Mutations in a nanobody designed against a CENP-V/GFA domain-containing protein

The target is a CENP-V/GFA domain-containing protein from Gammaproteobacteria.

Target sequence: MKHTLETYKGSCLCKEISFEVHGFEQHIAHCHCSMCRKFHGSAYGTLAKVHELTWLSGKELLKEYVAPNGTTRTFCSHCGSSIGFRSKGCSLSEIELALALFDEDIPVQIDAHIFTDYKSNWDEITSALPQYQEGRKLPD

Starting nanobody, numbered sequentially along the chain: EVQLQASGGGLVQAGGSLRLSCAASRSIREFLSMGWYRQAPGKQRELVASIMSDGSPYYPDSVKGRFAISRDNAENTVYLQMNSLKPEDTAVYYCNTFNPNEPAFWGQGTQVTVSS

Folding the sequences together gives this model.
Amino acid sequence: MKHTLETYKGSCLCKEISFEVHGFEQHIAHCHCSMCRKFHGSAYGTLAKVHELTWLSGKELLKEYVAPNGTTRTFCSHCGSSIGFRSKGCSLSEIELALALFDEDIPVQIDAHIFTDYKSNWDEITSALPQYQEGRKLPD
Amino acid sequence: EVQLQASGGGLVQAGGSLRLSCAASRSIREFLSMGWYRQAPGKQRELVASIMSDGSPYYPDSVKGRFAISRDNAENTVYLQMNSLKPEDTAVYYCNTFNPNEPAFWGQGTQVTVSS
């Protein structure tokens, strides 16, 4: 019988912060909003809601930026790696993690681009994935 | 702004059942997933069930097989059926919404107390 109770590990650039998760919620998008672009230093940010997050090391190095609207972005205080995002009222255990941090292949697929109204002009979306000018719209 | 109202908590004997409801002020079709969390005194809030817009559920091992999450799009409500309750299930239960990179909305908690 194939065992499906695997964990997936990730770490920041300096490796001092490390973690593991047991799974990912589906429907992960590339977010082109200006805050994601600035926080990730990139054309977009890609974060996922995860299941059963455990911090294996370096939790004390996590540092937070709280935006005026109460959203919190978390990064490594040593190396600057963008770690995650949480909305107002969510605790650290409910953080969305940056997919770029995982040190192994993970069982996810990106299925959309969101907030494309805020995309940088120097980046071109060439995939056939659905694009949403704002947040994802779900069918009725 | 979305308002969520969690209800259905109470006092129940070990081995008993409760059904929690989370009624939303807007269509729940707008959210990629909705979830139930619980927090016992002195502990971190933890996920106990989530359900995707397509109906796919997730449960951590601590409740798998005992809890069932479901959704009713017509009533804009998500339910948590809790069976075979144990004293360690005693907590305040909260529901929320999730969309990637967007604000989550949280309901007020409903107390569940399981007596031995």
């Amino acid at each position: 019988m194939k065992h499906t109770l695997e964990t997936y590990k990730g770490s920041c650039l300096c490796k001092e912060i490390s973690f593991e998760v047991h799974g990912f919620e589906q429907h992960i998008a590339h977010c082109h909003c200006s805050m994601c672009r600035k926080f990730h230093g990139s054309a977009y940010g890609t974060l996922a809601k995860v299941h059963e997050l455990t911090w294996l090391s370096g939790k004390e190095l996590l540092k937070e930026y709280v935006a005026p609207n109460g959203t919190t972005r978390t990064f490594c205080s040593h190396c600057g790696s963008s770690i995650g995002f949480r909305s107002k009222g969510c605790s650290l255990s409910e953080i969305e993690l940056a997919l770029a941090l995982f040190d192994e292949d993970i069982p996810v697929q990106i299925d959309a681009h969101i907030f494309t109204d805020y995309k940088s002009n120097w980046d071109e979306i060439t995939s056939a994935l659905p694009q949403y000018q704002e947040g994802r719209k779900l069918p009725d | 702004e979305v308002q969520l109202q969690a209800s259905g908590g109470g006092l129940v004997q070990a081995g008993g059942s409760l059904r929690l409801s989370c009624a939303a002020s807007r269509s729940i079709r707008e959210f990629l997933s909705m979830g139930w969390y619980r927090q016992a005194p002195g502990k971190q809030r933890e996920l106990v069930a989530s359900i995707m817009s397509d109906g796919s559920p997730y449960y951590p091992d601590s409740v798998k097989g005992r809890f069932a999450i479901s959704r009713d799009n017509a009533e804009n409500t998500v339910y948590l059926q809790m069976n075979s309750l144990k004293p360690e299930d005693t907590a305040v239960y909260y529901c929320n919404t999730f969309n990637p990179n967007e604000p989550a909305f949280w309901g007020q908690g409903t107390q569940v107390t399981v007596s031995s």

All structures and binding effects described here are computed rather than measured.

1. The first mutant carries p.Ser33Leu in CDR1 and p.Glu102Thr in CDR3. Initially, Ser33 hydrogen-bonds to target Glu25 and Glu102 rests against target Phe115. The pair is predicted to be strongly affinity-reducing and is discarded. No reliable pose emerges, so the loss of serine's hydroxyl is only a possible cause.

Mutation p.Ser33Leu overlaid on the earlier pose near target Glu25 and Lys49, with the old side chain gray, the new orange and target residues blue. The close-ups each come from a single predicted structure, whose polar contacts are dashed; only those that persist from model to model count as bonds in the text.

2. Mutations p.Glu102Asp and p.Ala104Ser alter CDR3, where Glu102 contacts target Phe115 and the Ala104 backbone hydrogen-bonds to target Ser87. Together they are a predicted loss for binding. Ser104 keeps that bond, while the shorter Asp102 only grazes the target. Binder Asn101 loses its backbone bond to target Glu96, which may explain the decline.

DIRECTIONS FOR THIS TASK | Copy all lines from the data that hold the word "CENP".

ANSWER TO THIS PROBLEM |
Mutations in a nanobody designed against a CENP-V/GFA domain-containing protein
The target is a CENP-V/GFA domain-containing protein from Gammaproteobacteria.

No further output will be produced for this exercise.